- Work task
The records below are to be returned exactly as written, minus their pictures.

- Records supplied
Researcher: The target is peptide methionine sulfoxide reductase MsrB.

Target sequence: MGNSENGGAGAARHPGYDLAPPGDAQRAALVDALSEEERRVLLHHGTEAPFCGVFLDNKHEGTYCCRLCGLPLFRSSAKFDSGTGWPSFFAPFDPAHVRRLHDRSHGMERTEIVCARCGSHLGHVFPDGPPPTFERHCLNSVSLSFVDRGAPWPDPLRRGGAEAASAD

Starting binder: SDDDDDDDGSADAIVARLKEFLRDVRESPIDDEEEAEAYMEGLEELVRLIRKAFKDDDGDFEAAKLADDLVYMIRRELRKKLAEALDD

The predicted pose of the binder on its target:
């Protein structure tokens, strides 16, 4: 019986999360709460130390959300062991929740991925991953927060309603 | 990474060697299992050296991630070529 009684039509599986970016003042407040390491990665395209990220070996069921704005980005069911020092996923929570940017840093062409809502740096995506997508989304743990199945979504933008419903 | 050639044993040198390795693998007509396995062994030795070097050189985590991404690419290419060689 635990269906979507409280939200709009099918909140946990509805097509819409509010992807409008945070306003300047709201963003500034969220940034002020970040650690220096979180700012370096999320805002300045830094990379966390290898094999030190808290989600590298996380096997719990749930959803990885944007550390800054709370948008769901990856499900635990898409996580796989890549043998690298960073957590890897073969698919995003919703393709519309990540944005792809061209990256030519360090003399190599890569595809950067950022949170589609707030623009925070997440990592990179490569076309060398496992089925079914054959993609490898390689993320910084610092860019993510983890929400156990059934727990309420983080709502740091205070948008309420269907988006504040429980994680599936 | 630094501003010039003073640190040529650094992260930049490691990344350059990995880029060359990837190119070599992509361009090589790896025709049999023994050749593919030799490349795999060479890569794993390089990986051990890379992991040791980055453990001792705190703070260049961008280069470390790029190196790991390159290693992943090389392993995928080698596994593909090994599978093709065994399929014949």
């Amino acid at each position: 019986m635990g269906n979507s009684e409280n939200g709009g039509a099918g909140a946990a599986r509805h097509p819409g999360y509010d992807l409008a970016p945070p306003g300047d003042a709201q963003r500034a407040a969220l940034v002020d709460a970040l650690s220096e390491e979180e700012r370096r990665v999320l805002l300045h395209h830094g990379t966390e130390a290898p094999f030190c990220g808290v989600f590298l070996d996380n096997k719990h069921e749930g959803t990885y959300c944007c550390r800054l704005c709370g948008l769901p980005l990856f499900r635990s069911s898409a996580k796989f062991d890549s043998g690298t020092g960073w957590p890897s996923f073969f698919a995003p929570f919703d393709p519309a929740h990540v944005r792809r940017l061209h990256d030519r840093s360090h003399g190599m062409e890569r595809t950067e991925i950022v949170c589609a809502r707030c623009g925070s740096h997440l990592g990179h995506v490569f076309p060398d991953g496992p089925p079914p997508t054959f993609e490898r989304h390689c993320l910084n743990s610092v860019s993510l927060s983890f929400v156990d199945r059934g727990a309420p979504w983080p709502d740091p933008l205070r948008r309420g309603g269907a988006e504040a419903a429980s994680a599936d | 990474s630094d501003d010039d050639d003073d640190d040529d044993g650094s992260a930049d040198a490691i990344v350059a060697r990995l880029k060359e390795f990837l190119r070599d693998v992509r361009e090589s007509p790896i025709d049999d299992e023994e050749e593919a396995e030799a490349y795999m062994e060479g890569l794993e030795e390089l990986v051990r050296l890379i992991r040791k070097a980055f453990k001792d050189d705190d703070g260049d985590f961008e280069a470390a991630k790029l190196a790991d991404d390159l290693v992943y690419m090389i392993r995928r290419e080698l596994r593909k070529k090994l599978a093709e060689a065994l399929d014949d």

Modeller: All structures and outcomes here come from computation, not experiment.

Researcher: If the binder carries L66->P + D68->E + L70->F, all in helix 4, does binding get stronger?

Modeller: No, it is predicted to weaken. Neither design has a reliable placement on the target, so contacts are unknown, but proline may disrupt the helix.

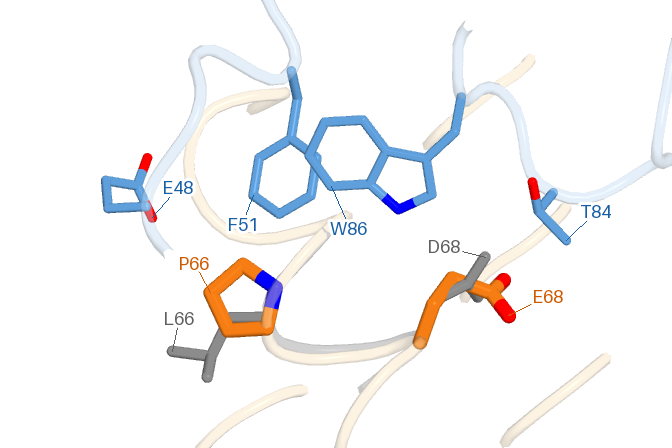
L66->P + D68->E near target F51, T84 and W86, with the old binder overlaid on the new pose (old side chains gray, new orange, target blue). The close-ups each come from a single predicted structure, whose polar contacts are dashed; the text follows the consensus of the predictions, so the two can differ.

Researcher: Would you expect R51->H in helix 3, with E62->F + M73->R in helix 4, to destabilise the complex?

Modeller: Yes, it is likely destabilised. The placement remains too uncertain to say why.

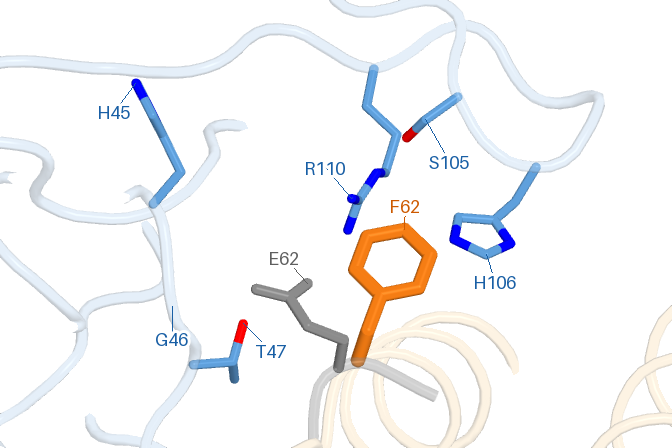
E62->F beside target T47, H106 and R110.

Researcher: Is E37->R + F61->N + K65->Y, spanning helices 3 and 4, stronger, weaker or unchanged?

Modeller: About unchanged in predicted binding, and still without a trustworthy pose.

- Task output
Researcher: The target is peptide methionine sulfoxide reductase MsrB.

Target sequence: MGNSENGGAGAARHPGYDLAPPGDAQRAALVDALSEEERRVLLHHGTEAPFCGVFLDNKHEGTYCCRLCGLPLFRSSAKFDSGTGWPSFFAPFDPAHVRRLHDRSHGMERTEIVCARCGSHLGHVFPDGPPPTFERHCLNSVSLSFVDRGAPWPDPLRRGGAEAASAD

Starting binder: SDDDDDDDGSADAIVARLKEFLRDVRESPIDDEEEAEAYMEGLEELVRLIRKAFKDDDGDFEAAKLADDLVYMIRRELRKKLAEALDD

The predicted pose of the binder on its target:
């Protein structure tokens, strides 16, 4: 019986999360709460130390959300062991929740991925991953927060309603 | 990474060697299992050296991630070529 009684039509599986970016003042407040390491990665395209990220070996069921704005980005069911020092996923929570940017840093062409809502740096995506997508989304743990199945979504933008419903 | 050639044993040198390795693998007509396995062994030795070097050189985590991404690419290419060689 635990269906979507409280939200709009099918909140946990509805097509819409509010992807409008945070306003300047709201963003500034969220940034002020970040650690220096979180700012370096999320805002300045830094990379966390290898094999030190808290989600590298996380096997719990749930959803990885944007550390800054709370948008769901990856499900635990898409996580796989890549043998690298960073957590890897073969698919995003919703393709519309990540944005792809061209990256030519360090003399190599890569595809950067950022949170589609707030623009925070997440990592990179490569076309060398496992089925079914054959993609490898390689993320910084610092860019993510983890929400156990059934727990309420983080709502740091205070948008309420269907988006504040429980994680599936 | 630094501003010039003073640190040529650094992260930049490691990344350059990995880029060359990837190119070599992509361009090589790896025709049999023994050749593919030799490349795999060479890569794993390089990986051990890379992991040791980055453990001792705190703070260049961008280069470390790029190196790991390159290693992943090389392993995928080698596994593909090994599978093709065994399929014949």
């Amino acid at each position: 019986m635990g269906n979507s009684e409280n939200g709009g039509a099918g909140a946990a599986r509805h097509p819409g999360y509010d992807l409008a970016p945070p306003g300047d003042a709201q963003r500034a407040a969220l940034v002020d709460a970040l650690s220096e390491e979180e700012r370096r990665v999320l805002l300045h395209h830094g990379t966390e130390a290898p094999f030190c990220g808290v989600f590298l070996d996380n096997k719990h069921e749930g959803t990885y959300c944007c550390r800054l704005c709370g948008l769901p980005l990856f499900r635990s069911s898409a996580k796989f062991d890549s043998g690298t020092g960073w957590p890897s996923f073969f698919a995003p929570f919703d393709p519309a929740h990540v944005r792809r940017l061209h990256d030519r840093s360090h003399g190599m062409e890569r595809t950067e991925i950022v949170c589609a809502r707030c623009g925070s740096h997440l990592g990179h995506v490569f076309p060398d991953g496992p089925p079914p997508t054959f993609e490898r989304h390689c993320l910084n743990s610092v860019s993510l927060s983890f929400v156990d199945r059934g727990a309420p979504w983080p709502d740091p933008l205070r948008r309420g309603g269907a988006e504040a419903a429980s994680a599936d | 990474s630094d501003d010039d050639d003073d640190d040529d044993g650094s992260a930049d040198a490691i990344v350059a060697r990995l880029k060359e390795f990837l190119r070599d693998v992509r361009e090589s007509p790896i025709d049999d299992e023994e050749e593919a396995e030799a490349y795999m062994e060479g890569l794993e030795e390089l990986v051990r050296l890379i992991r040791k070097a980055f453990k001792d050189d705190d703070g260049d985590f961008e280069a470390a991630k790029l190196a790991d991404d390159l290693v992943y690419m090389i392993r995928r290419e080698l596994r593909k070529k090994l599978a093709e060689a065994l399929d014949d």

Modeller: All structures and outcomes here come from computation, not experiment.

Researcher: If the binder carries L66->P + D68->E + L70->F, all in helix 4, does binding get stronger?

Modeller: No, it is predicted to weaken. Neither design has a reliable placement on the target, so contacts are unknown, but proline may disrupt the helix.

L66->P + D68->E near target F51, T84 and W86, with the old binder overlaid on the new pose (old side chains gray, new orange, target blue). The close-ups each come from a single predicted structure, whose polar contacts are dashed; the text follows the consensus of the predictions, so the two can differ.

Researcher: Would you expect R51->H in helix 3, with E62->F + M73->R in helix 4, to destabilise the complex?

Modeller: Yes, it is likely destabilised. The placement remains too uncertain to say why.

E62->F beside target T47, H106 and R110.

Researcher: Is E37->R + F61->N + K65->Y, spanning helices 3 and 4, stronger, weaker or unchanged?

Modeller: About unchanged in predicted binding, and still without a trustworthy pose.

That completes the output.